(Saved entries)
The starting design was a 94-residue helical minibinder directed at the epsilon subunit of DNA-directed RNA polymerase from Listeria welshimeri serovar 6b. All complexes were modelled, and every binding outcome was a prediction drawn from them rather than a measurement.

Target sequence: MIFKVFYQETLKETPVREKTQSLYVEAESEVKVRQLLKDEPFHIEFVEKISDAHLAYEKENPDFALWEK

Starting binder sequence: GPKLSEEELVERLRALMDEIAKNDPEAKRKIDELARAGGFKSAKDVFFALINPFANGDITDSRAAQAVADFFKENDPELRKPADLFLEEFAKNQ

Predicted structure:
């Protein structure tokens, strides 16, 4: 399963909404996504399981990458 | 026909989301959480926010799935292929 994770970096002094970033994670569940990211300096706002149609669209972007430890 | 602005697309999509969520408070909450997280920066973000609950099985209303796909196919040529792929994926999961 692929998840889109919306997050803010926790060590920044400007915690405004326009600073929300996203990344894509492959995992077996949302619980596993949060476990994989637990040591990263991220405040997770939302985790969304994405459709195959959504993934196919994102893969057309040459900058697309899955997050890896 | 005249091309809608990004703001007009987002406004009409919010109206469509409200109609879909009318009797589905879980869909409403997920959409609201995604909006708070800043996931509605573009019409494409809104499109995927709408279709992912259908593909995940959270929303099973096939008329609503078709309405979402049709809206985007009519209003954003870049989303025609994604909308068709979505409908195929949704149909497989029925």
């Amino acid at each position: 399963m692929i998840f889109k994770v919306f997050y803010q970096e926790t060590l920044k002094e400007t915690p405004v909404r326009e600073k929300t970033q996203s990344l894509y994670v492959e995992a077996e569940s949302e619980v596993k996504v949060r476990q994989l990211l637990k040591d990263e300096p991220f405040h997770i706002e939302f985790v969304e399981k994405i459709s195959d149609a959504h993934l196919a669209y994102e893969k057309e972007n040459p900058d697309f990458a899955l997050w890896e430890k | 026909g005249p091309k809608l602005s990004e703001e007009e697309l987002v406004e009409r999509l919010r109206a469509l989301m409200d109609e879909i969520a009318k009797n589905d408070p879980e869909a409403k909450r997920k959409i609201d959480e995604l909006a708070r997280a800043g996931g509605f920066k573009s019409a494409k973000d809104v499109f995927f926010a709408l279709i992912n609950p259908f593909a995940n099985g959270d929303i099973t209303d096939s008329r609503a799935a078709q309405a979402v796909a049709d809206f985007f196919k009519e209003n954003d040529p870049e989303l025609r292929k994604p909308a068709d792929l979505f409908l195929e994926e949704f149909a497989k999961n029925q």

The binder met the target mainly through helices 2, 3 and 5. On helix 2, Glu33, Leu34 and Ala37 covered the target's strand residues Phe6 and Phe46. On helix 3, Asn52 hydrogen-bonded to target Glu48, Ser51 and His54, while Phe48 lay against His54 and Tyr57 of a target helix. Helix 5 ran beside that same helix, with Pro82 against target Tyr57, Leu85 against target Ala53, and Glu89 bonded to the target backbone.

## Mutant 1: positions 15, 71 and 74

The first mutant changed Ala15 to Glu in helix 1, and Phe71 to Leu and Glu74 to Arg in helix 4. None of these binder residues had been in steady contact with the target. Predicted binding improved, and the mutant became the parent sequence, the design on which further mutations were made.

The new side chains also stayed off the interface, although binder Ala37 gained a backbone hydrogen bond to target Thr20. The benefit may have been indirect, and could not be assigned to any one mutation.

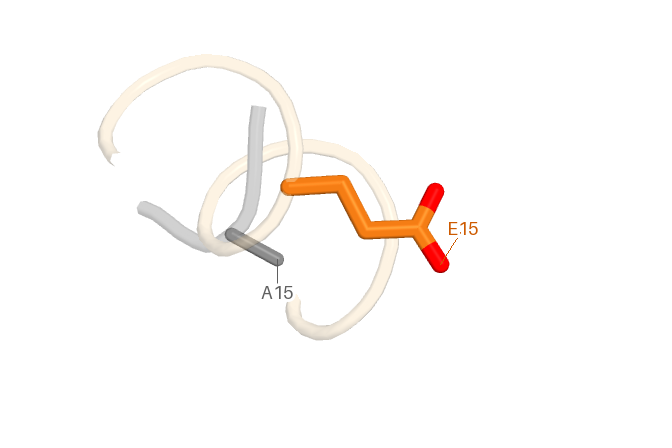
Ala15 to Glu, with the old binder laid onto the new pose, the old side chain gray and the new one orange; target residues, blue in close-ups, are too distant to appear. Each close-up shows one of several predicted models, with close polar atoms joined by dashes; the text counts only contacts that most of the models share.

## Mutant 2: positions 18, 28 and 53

> **About this task**: Copy every line above that holds the word "positions".

> **Answer box**:
## Mutant 1: positions 15, 71 and 74
## Mutant 2: positions 18, 28 and 53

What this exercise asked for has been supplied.